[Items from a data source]
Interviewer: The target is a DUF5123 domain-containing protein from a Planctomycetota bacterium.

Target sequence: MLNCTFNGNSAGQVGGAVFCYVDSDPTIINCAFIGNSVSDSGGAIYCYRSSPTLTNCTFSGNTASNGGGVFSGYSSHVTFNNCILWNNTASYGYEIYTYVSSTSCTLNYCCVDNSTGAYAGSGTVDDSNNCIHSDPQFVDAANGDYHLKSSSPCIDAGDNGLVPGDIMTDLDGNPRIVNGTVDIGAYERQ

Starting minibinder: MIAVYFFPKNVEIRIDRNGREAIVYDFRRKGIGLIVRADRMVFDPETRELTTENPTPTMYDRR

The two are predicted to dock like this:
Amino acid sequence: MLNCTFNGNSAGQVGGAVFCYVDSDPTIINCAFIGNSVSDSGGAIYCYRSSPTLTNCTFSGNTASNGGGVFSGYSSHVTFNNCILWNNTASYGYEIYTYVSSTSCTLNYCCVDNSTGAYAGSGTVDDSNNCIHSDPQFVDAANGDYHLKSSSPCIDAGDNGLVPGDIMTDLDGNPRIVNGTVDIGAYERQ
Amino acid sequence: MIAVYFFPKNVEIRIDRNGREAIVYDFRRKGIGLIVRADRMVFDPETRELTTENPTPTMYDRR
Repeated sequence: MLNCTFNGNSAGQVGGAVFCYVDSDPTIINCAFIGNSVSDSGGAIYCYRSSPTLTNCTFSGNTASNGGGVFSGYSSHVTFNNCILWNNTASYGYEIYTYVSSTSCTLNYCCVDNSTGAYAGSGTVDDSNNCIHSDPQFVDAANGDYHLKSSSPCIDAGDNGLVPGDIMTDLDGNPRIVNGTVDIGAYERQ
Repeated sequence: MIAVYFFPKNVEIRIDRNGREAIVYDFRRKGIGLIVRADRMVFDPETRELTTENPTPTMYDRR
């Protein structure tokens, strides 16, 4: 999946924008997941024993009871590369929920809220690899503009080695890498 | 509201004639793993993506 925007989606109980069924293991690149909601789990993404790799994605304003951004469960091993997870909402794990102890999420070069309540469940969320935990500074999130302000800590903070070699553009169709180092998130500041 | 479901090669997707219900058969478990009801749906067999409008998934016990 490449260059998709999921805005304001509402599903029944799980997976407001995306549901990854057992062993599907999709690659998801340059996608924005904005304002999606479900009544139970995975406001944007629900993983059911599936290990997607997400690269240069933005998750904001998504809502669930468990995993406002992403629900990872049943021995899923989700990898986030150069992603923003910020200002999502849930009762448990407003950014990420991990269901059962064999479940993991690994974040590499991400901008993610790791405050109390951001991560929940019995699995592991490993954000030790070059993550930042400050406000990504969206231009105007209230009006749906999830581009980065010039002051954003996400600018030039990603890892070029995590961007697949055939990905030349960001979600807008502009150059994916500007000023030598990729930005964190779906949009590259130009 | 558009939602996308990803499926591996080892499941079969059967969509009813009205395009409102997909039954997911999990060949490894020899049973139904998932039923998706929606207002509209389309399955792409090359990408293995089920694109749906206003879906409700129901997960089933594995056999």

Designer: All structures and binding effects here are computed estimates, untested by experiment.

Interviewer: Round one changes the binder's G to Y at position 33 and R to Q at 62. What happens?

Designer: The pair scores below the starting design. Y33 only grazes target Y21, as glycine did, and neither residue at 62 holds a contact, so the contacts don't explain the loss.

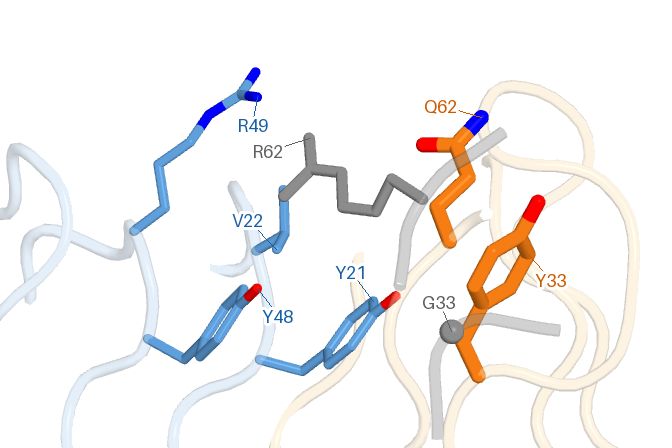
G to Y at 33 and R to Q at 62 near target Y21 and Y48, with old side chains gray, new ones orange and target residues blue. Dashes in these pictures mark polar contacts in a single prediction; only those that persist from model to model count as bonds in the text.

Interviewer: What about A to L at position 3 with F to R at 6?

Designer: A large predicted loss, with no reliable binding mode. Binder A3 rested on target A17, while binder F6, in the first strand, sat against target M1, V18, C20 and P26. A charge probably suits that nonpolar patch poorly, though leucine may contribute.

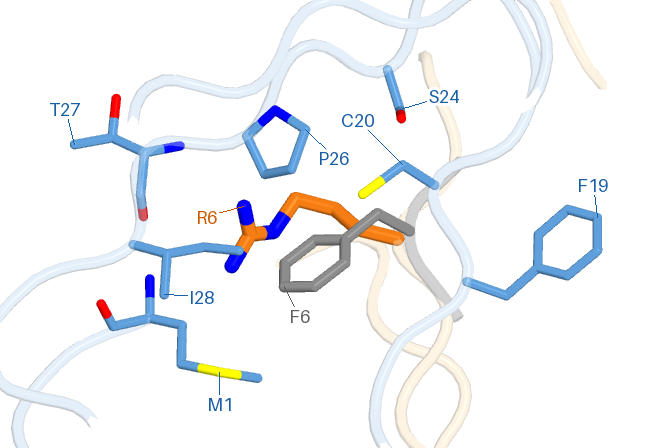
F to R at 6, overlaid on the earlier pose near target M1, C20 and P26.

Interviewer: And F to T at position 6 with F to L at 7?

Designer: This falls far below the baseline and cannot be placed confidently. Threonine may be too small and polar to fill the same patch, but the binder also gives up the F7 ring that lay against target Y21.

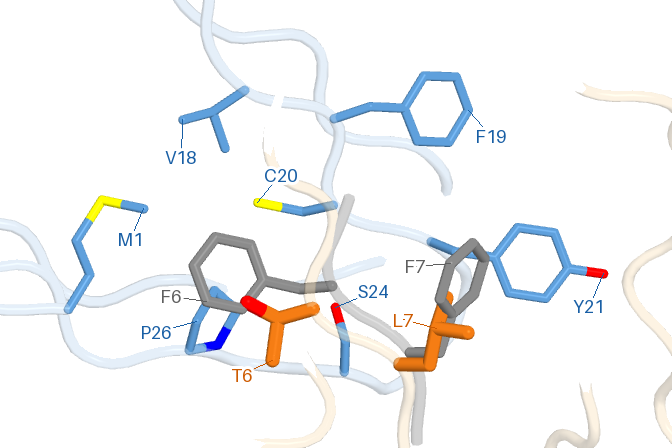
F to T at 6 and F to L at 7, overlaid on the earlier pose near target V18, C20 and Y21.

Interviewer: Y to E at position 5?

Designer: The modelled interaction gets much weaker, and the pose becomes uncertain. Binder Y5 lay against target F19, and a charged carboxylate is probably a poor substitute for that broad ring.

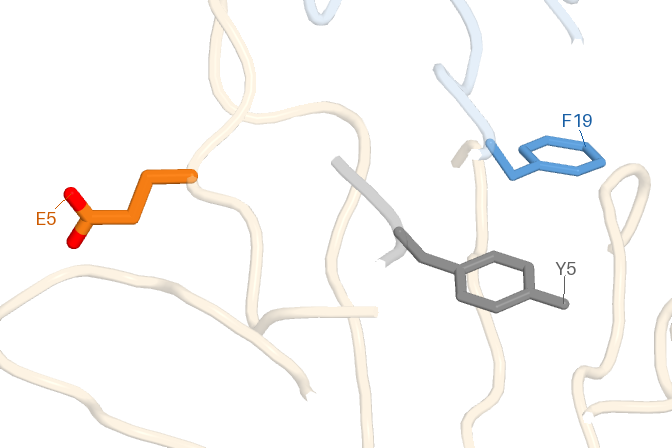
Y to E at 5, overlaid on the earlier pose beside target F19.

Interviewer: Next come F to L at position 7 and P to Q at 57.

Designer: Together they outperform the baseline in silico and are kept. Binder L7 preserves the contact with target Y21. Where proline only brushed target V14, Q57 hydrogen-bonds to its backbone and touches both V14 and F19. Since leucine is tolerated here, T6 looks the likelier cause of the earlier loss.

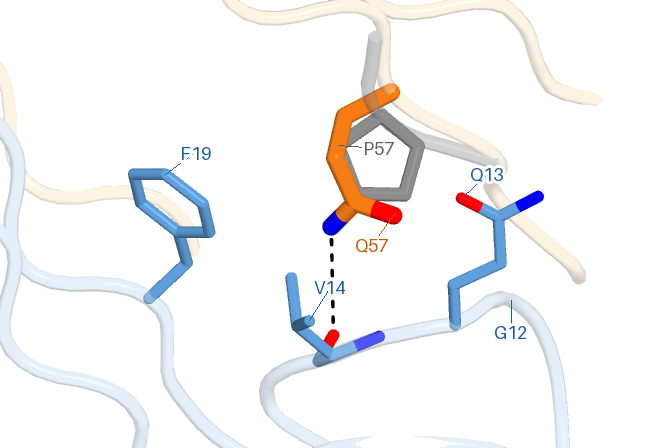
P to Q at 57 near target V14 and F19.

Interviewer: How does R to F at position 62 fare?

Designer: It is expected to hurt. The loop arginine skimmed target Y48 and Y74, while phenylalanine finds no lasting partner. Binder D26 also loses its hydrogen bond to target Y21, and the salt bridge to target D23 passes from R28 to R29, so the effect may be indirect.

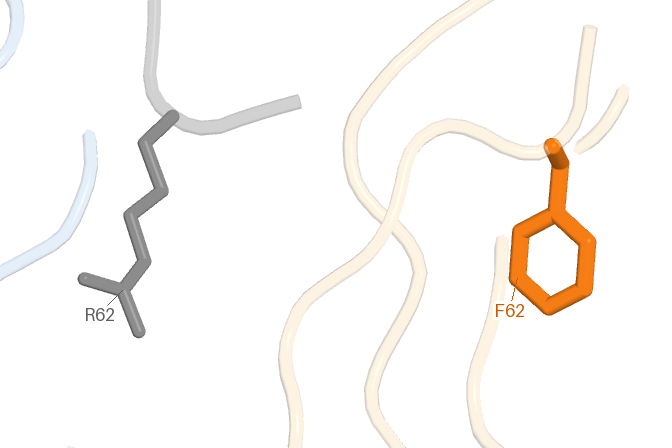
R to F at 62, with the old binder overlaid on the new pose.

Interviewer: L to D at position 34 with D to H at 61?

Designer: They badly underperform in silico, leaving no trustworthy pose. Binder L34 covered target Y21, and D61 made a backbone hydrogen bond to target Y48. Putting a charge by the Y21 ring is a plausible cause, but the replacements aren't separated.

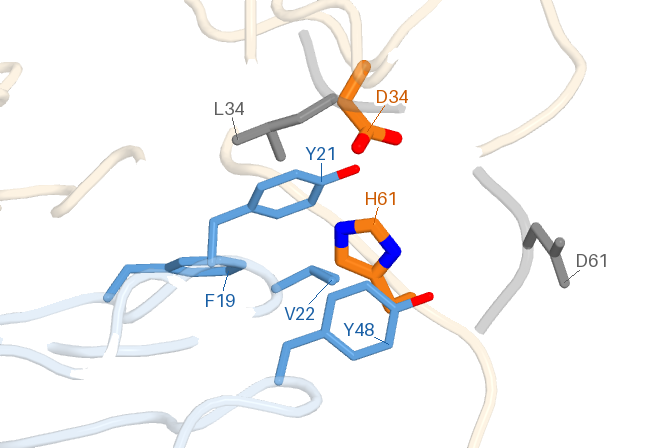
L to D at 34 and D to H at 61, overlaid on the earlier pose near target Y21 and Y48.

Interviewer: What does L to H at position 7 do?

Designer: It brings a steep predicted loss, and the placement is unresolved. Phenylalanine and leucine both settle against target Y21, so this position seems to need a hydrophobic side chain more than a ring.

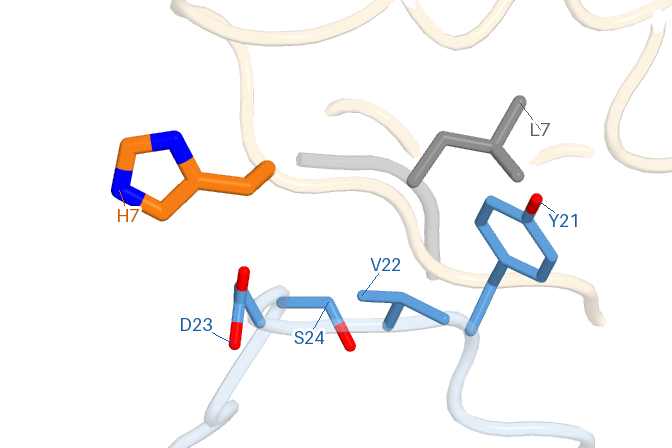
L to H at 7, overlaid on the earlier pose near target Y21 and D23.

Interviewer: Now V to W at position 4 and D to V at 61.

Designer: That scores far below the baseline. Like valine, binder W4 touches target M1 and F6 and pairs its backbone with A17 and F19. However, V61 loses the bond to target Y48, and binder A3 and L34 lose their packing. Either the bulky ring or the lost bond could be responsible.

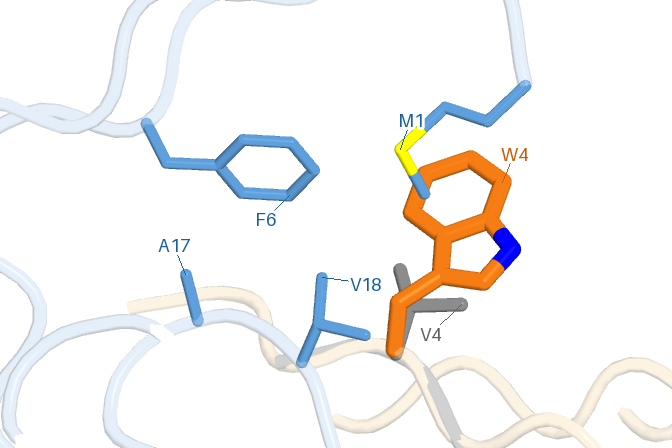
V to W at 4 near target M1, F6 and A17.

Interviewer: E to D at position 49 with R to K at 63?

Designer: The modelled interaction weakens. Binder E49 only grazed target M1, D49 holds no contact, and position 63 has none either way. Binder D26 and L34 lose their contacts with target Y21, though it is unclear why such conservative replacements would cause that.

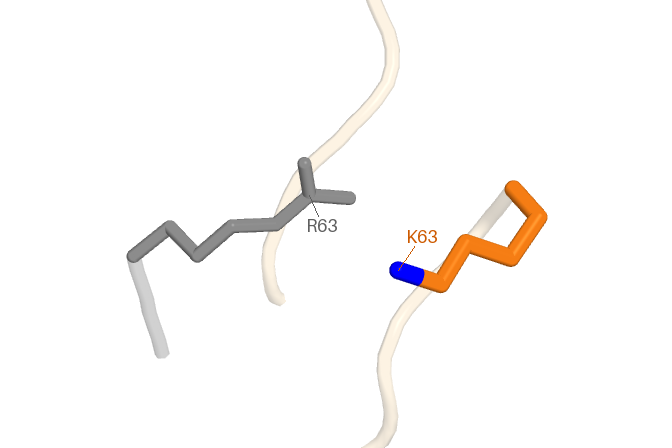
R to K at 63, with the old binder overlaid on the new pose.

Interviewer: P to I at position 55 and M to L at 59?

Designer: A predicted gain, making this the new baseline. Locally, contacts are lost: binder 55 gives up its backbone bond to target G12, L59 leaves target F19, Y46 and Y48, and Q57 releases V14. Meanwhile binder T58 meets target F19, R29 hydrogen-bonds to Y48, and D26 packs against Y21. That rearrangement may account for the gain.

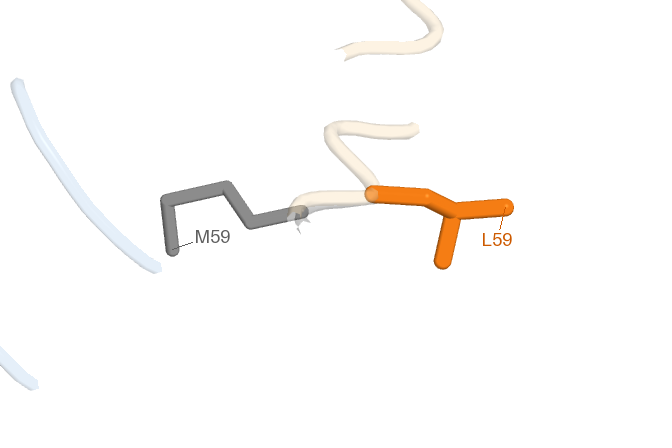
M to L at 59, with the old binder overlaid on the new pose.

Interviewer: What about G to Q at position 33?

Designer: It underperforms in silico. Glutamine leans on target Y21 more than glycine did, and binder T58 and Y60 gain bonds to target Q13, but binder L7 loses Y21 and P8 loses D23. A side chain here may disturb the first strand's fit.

- PROBLEM DESCRIPTION: Run a filter over the data above and keep each line that contains the word "both".

- SOLUTION TO THIS PROBLEM:
Designer: Together they outperform the baseline in silico and are kept. Binder L7 preserves the contact with target Y21. Where proline only brushed target V14, Q57 hydrogen-bonds to its backbone and touches both V14 and F19. Since leucine is tolerated here, T6 looks the likelier cause of the earlier loss.
Designer: It brings a steep predicted loss, and the placement is unresolved. Phenylalanine and leucine both settle against target Y21, so this position seems to need a hydrophobic side chain more than a ring.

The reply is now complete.